**Directions**
First find the line with "Starting nanobody, numbered" in the entries below, then set down exactly every line through the line with "The two are", that line included.

(Items from a dataset)
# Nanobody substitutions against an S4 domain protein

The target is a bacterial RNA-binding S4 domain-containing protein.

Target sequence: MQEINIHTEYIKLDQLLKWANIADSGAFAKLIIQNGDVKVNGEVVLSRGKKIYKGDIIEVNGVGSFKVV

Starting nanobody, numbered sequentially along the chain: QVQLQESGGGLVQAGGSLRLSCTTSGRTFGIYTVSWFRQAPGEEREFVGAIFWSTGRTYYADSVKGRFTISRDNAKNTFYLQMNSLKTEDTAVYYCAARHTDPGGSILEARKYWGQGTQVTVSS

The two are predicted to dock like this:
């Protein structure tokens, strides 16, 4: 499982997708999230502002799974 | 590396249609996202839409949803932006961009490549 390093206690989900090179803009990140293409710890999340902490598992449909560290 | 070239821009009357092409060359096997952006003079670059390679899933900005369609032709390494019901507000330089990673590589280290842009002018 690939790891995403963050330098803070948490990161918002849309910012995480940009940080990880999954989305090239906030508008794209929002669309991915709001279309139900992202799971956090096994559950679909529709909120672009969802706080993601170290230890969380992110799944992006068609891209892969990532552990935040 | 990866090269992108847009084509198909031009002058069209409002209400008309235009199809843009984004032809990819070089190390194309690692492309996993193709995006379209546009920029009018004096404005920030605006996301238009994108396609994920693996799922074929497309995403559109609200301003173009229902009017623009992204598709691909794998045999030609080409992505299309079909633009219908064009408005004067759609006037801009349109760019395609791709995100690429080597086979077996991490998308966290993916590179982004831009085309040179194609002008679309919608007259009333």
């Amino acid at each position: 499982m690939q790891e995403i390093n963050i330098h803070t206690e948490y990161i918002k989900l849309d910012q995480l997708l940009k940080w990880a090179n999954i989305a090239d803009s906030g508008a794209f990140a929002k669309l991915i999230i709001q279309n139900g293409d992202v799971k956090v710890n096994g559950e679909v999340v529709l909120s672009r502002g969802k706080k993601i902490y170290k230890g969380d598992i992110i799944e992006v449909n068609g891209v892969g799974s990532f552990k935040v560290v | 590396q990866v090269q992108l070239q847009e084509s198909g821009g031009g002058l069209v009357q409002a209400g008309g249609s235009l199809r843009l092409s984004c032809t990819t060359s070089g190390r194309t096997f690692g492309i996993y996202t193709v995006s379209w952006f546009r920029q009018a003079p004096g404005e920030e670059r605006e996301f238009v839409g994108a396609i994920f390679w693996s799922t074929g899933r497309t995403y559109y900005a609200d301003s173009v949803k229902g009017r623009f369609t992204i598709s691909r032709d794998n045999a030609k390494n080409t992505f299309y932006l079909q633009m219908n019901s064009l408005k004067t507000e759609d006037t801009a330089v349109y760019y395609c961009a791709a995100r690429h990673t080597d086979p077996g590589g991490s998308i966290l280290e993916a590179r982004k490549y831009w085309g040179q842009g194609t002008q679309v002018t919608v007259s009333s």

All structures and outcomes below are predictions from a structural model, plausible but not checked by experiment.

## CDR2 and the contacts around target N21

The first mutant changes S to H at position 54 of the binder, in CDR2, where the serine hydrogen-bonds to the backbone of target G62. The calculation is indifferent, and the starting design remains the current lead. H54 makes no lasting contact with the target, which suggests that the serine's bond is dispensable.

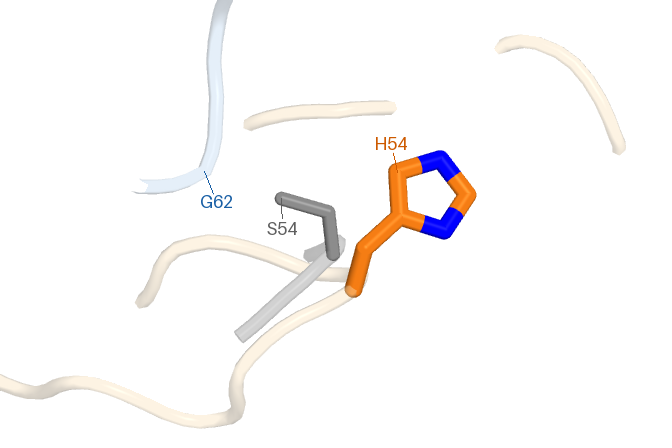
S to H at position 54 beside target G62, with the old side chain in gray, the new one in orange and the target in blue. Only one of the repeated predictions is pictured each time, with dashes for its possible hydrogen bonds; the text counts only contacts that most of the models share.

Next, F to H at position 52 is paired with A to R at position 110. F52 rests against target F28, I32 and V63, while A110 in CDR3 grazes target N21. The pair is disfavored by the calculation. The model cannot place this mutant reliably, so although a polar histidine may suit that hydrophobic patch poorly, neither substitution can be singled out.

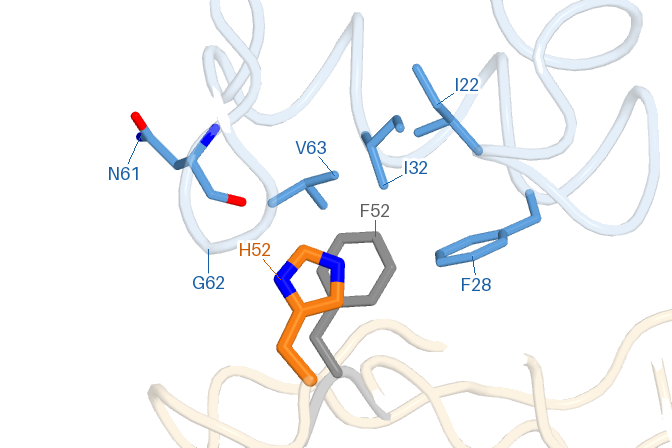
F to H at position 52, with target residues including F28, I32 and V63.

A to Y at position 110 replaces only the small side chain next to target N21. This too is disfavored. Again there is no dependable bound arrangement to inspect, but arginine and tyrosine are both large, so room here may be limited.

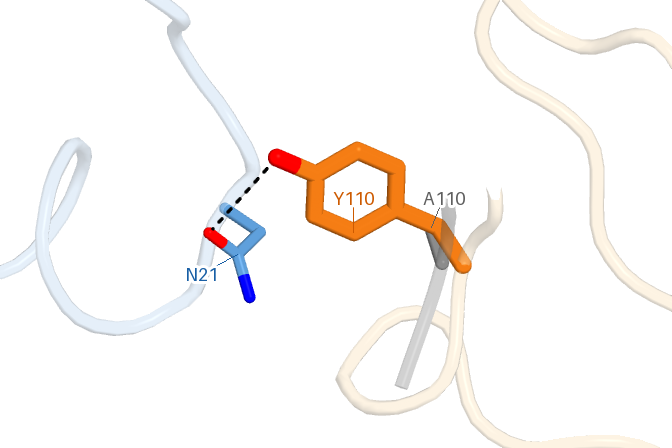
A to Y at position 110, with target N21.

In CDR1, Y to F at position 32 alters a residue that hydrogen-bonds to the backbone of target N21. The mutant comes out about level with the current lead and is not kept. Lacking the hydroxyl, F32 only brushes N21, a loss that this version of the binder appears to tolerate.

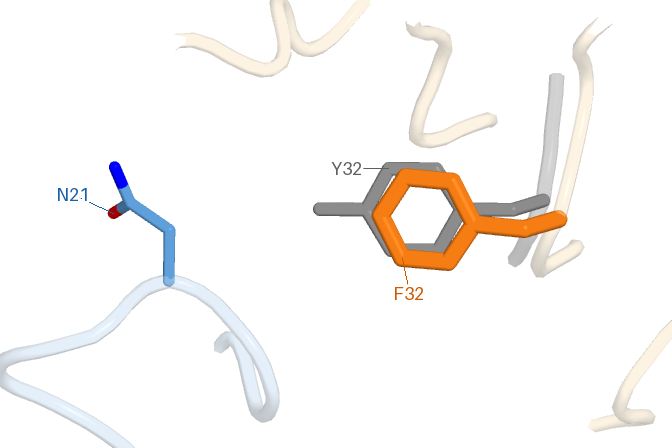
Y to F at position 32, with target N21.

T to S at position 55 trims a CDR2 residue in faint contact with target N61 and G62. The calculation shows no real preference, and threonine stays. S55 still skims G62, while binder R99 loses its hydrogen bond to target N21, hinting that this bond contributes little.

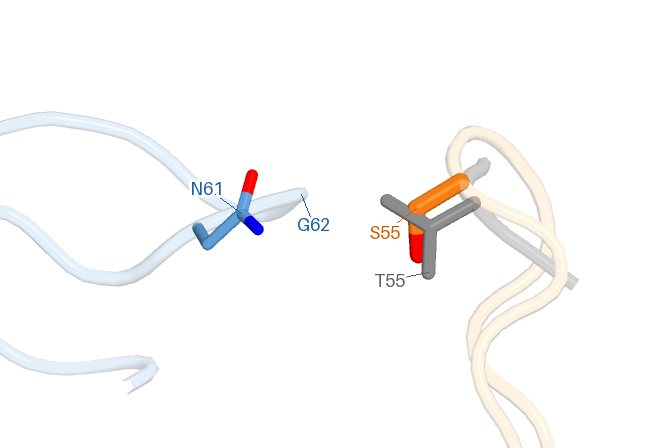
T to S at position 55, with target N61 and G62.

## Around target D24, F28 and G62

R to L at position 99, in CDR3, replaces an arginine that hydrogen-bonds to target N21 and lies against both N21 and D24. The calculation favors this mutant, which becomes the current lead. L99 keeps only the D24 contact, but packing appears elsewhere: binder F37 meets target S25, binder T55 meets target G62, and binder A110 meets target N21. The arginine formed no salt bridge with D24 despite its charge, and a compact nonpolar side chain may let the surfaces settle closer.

**Exercise solution**
Starting nanobody, numbered sequentially along the chain: QVQLQESGGGLVQAGGSLRLSCTTSGRTFGIYTVSWFRQAPGEEREFVGAIFWSTGRTYYADSVKGRFTISRDNAKNTFYLQMNSLKTEDTAVYYCAARHTDPGGSILEARKYWGQGTQVTVSS

The two are predicted to dock like this:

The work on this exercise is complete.